## Exercise details
Copy every record below, exactly as written.

## Stored items from a collection
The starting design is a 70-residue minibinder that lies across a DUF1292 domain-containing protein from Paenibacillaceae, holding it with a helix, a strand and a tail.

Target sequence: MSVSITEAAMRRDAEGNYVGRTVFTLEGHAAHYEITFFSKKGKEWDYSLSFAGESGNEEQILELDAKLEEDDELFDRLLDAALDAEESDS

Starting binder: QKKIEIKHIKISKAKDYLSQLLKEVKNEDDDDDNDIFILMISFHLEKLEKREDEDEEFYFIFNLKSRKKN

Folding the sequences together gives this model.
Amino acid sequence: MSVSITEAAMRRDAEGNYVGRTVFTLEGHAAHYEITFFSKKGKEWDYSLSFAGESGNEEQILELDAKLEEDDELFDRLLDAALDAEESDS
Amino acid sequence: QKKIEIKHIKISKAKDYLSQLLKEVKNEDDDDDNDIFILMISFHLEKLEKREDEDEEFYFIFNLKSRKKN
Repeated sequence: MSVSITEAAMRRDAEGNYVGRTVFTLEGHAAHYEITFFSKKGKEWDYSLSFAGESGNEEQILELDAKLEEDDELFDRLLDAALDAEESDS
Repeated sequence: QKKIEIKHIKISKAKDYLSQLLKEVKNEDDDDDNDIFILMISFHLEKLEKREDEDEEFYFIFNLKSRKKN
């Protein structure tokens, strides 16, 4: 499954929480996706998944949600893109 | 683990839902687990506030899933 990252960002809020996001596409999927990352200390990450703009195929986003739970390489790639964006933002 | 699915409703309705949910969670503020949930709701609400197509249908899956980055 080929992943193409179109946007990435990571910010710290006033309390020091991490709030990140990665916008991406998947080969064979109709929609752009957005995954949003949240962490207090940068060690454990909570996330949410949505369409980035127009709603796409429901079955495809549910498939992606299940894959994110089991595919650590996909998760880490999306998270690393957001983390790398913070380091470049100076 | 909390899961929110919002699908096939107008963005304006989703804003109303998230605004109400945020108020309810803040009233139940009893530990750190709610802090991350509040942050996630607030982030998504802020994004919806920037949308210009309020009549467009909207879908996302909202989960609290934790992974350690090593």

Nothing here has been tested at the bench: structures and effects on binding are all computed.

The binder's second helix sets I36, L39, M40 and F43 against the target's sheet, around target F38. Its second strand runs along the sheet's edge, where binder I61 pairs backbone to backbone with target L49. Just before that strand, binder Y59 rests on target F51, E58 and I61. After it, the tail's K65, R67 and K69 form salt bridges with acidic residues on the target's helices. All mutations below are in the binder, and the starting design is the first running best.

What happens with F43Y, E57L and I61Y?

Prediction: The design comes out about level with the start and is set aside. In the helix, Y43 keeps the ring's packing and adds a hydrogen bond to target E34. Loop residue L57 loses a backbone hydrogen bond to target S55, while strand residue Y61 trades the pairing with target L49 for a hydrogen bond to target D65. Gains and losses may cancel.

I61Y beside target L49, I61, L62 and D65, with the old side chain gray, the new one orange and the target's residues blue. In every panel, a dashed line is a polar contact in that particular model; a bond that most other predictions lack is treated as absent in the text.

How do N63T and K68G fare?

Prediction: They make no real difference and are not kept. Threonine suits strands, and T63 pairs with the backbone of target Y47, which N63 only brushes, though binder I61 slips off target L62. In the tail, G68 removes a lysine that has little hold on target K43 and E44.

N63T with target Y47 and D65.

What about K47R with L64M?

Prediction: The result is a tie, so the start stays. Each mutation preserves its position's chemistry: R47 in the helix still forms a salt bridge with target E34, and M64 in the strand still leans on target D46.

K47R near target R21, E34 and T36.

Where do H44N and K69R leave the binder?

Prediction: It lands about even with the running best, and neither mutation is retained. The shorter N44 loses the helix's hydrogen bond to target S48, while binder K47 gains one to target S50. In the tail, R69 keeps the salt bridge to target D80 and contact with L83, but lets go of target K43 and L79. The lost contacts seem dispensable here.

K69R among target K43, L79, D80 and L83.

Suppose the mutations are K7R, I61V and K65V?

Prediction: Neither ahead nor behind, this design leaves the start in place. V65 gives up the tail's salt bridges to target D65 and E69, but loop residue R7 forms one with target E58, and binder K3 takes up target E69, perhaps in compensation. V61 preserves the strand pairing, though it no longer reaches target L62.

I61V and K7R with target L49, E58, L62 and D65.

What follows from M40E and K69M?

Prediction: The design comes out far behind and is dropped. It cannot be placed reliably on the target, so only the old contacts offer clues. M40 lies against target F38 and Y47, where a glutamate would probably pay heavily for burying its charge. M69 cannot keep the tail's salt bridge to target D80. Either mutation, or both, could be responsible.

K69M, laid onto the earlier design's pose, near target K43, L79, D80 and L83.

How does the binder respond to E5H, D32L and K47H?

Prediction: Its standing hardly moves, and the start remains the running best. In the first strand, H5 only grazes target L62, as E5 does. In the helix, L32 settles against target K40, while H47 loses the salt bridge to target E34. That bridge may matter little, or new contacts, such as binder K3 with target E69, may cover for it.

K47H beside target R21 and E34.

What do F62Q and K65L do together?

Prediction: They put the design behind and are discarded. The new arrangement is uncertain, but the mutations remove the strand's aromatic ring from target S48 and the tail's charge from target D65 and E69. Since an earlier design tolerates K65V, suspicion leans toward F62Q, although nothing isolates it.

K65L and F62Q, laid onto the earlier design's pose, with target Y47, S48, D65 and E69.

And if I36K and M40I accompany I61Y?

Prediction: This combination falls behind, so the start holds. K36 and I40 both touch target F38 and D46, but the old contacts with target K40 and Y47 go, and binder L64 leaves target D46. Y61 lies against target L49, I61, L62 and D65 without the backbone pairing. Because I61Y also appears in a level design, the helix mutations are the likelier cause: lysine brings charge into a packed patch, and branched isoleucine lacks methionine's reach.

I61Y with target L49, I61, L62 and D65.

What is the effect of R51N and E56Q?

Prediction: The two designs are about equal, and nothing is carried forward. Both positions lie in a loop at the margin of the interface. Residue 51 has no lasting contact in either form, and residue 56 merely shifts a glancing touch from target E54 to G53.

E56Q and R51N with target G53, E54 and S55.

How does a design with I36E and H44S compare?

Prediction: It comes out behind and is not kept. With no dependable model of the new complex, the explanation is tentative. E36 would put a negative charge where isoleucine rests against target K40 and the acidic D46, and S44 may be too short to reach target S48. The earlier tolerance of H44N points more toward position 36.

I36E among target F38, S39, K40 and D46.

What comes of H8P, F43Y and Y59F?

## Answer space
The starting design is a 70-residue minibinder that lies across a DUF1292 domain-containing protein from Paenibacillaceae, holding it with a helix, a strand and a tail.

Target sequence: MSVSITEAAMRRDAEGNYVGRTVFTLEGHAAHYEITFFSKKGKEWDYSLSFAGESGNEEQILELDAKLEEDDELFDRLLDAALDAEESDS

Starting binder: QKKIEIKHIKISKAKDYLSQLLKEVKNEDDDDDNDIFILMISFHLEKLEKREDEDEEFYFIFNLKSRKKN

Folding the sequences together gives this model.
Amino acid sequence: MSVSITEAAMRRDAEGNYVGRTVFTLEGHAAHYEITFFSKKGKEWDYSLSFAGESGNEEQILELDAKLEEDDELFDRLLDAALDAEESDS
Amino acid sequence: QKKIEIKHIKISKAKDYLSQLLKEVKNEDDDDDNDIFILMISFHLEKLEKREDEDEEFYFIFNLKSRKKN
Repeated sequence: MSVSITEAAMRRDAEGNYVGRTVFTLEGHAAHYEITFFSKKGKEWDYSLSFAGESGNEEQILELDAKLEEDDELFDRLLDAALDAEESDS
Repeated sequence: QKKIEIKHIKISKAKDYLSQLLKEVKNEDDDDDNDIFILMISFHLEKLEKREDEDEEFYFIFNLKSRKKN
């Protein structure tokens, strides 16, 4: 499954929480996706998944949600893109 | 683990839902687990506030899933 990252960002809020996001596409999927990352200390990450703009195929986003739970390489790639964006933002 | 699915409703309705949910969670503020949930709701609400197509249908899956980055 080929992943193409179109946007990435990571910010710290006033309390020091991490709030990140990665916008991406998947080969064979109709929609752009957005995954949003949240962490207090940068060690454990909570996330949410949505369409980035127009709603796409429901079955495809549910498939992606299940894959994110089991595919650590996909998760880490999306998270690393957001983390790398913070380091470049100076 | 909390899961929110919002699908096939107008963005304006989703804003109303998230605004109400945020108020309810803040009233139940009893530990750190709610802090991350509040942050996630607030982030998504802020994004919806920037949308210009309020009549467009909207879908996302909202989960609290934790992974350690090593």

Nothing here has been tested at the bench: structures and effects on binding are all computed.

The binder's second helix sets I36, L39, M40 and F43 against the target's sheet, around target F38. Its second strand runs along the sheet's edge, where binder I61 pairs backbone to backbone with target L49. Just before that strand, binder Y59 rests on target F51, E58 and I61. After it, the tail's K65, R67 and K69 form salt bridges with acidic residues on the target's helices. All mutations below are in the binder, and the starting design is the first running best.

What happens with F43Y, E57L and I61Y?

Prediction: The design comes out about level with the start and is set aside. In the helix, Y43 keeps the ring's packing and adds a hydrogen bond to target E34. Loop residue L57 loses a backbone hydrogen bond to target S55, while strand residue Y61 trades the pairing with target L49 for a hydrogen bond to target D65. Gains and losses may cancel.

I61Y beside target L49, I61, L62 and D65, with the old side chain gray, the new one orange and the target's residues blue. In every panel, a dashed line is a polar contact in that particular model; a bond that most other predictions lack is treated as absent in the text.

How do N63T and K68G fare?

Prediction: They make no real difference and are not kept. Threonine suits strands, and T63 pairs with the backbone of target Y47, which N63 only brushes, though binder I61 slips off target L62. In the tail, G68 removes a lysine that has little hold on target K43 and E44.

N63T with target Y47 and D65.

What about K47R with L64M?

Prediction: The result is a tie, so the start stays. Each mutation preserves its position's chemistry: R47 in the helix still forms a salt bridge with target E34, and M64 in the strand still leans on target D46.

K47R near target R21, E34 and T36.

Where do H44N and K69R leave the binder?

Prediction: It lands about even with the running best, and neither mutation is retained. The shorter N44 loses the helix's hydrogen bond to target S48, while binder K47 gains one to target S50. In the tail, R69 keeps the salt bridge to target D80 and contact with L83, but lets go of target K43 and L79. The lost contacts seem dispensable here.

K69R among target K43, L79, D80 and L83.

Suppose the mutations are K7R, I61V and K65V?

Prediction: Neither ahead nor behind, this design leaves the start in place. V65 gives up the tail's salt bridges to target D65 and E69, but loop residue R7 forms one with target E58, and binder K3 takes up target E69, perhaps in compensation. V61 preserves the strand pairing, though it no longer reaches target L62.

I61V and K7R with target L49, E58, L62 and D65.

What follows from M40E and K69M?

Prediction: The design comes out far behind and is dropped. It cannot be placed reliably on the target, so only the old contacts offer clues. M40 lies against target F38 and Y47, where a glutamate would probably pay heavily for burying its charge. M69 cannot keep the tail's salt bridge to target D80. Either mutation, or both, could be responsible.

K69M, laid onto the earlier design's pose, near target K43, L79, D80 and L83.

How does the binder respond to E5H, D32L and K47H?

Prediction: Its standing hardly moves, and the start remains the running best. In the first strand, H5 only grazes target L62, as E5 does. In the helix, L32 settles against target K40, while H47 loses the salt bridge to target E34. That bridge may matter little, or new contacts, such as binder K3 with target E69, may cover for it.

K47H beside target R21 and E34.

What do F62Q and K65L do together?

Prediction: They put the design behind and are discarded. The new arrangement is uncertain, but the mutations remove the strand's aromatic ring from target S48 and the tail's charge from target D65 and E69. Since an earlier design tolerates K65V, suspicion leans toward F62Q, although nothing isolates it.

K65L and F62Q, laid onto the earlier design's pose, with target Y47, S48, D65 and E69.

And if I36K and M40I accompany I61Y?

Prediction: This combination falls behind, so the start holds. K36 and I40 both touch target F38 and D46, but the old contacts with target K40 and Y47 go, and binder L64 leaves target D46. Y61 lies against target L49, I61, L62 and D65 without the backbone pairing. Because I61Y also appears in a level design, the helix mutations are the likelier cause: lysine brings charge into a packed patch, and branched isoleucine lacks methionine's reach.

I61Y with target L49, I61, L62 and D65.

What is the effect of R51N and E56Q?

Prediction: The two designs are about equal, and nothing is carried forward. Both positions lie in a loop at the margin of the interface. Residue 51 has no lasting contact in either form, and residue 56 merely shifts a glancing touch from target E54 to G53.

E56Q and R51N with target G53, E54 and S55.

How does a design with I36E and H44S compare?

Prediction: It comes out behind and is not kept. With no dependable model of the new complex, the explanation is tentative. E36 would put a negative charge where isoleucine rests against target K40 and the acidic D46, and S44 may be too short to reach target S48. The earlier tolerance of H44N points more toward position 36.

I36E among target F38, S39, K40 and D46.

What comes of H8P, F43Y and Y59F?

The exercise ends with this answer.